В этом грустном смятении застала ее вбежавшая к ней Катя, единственная женщина этого вертепа, дружившая с Нюшей.
— Ну вот, ты опять ревешь, и с чего бы это? — сказала Катя. — Все вчера было по-хорошему. Плясали и пили, то-то драки не было, а ты вдруг плачешь!
— Эх, Катя, грустно мне все как-то, тоска сосет.
— С чего тебе грустить? Хозяйка тебя уважает, вот ты живешь, а мы так спим.
— Эх, что мне в том, когда душа болит. Мы все привыкли к этой жизни.
— Послушай, Нюшка, ты все копаешься в прошлом. Знаешь что? Со вчера делов у нас нет никаких, давай я посижу с тобой, а ты расскажешь все-все про жизнь. Ты знаешь, я люблю романы, что за сердце хватают. Вот тебе карамели от скуки, ешь и рассказывай, а я слушать стану.
И, уговорив Нюшу, Катя усадила ее на диван, села с ней рядом, закурила и принялась слушать.
— Ну, сказывай валяй!..
— Ну, что там сказывать? Известное дело, ничего интересного.
— А ты сначала расскажи, а там увидим, интересно или нет.

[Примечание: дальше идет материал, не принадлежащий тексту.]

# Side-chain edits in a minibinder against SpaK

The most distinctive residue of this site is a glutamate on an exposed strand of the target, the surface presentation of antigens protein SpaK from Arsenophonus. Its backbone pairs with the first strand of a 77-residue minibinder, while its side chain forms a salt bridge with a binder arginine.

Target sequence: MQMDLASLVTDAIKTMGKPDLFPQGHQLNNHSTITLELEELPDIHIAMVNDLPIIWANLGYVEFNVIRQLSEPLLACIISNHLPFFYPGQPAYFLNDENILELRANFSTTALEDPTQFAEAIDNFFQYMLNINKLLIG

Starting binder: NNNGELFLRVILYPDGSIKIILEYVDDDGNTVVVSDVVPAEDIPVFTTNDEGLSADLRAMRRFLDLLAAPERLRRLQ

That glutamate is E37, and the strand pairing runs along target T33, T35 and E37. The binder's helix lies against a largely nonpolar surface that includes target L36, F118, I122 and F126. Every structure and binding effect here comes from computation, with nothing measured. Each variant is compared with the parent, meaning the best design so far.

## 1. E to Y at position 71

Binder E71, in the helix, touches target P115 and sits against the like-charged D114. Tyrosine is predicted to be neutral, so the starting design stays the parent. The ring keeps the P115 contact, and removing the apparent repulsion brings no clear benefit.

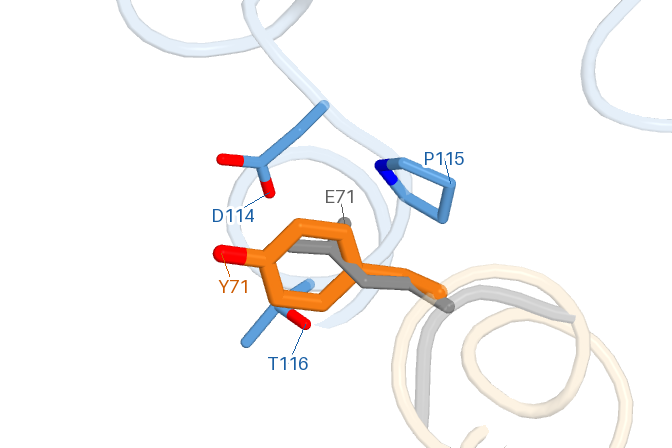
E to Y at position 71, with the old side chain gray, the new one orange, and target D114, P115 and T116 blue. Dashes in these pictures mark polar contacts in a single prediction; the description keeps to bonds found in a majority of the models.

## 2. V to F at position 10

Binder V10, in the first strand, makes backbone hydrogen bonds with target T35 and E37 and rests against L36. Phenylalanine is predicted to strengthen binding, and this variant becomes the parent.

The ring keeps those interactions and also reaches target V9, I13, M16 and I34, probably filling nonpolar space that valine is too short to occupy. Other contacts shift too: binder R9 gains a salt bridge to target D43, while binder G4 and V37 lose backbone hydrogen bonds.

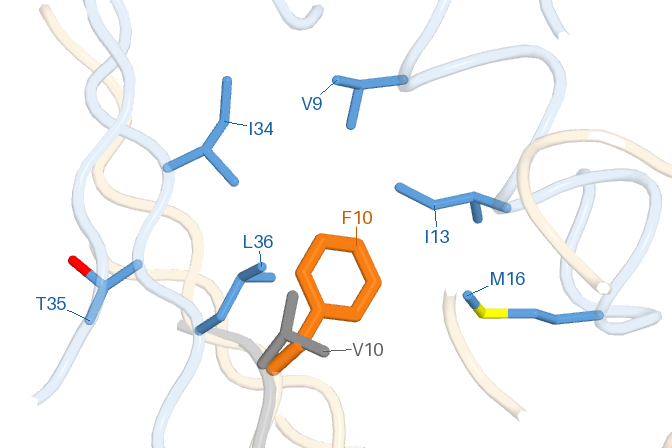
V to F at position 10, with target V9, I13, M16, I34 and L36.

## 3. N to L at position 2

Наконец после долгих уговоров Нюша принялась за рассказ:
— Деревня наша построена на крутом берегу реки Волхов… И красива же эта река! Весной разливается она широко, заливая берег насупротив, течение в ней быстрое, вода глубокая. Сядешь эдак, бывало, где-нибудь на откосе летним вечером да и думаешь: эх, благодать-то какая! То из-за поворота покажется плот, а на нем костер разведен и чугунок греется, то проплывет баркас под парусом, а два раза прибывает пароход, и чудно глядеть, как по приходу его разбивается волна о берег. Мы жили небогато, но хозяйство было крепкое: двухсрубная изба, две коровы, лошадь, десяток овец — и все на четыре души.
Семья наша была невелика: я да братишка на десять годов моложе меня. Любила я брата Алешеньку, словно сына родного. Я же его и вынянчила. Бывало, когда был он маленький, упадет да и кричит: «Ушка, Ушка!» Это он меня кличет, да только не может сказать «Нюшка». Но это я так, между прочим вспомнила.
Когда мне пошел восемнадцатый год, случилась у нас беда: тятенька мой по весне выпиливал дрова, сплавлявшись по реке, простудился, пролежал в горячке восемь дней, а на девятый и помер. Остались мы с матерью-старухой без мужика и кормильца. Протянули еле-еле как год, а там видим, дело плохо: хозяйство наше пошло на убыль — продали сначала овцу, потом корову, а затем и лошадь. И к наступившей новой осени остались мы с одной коровой.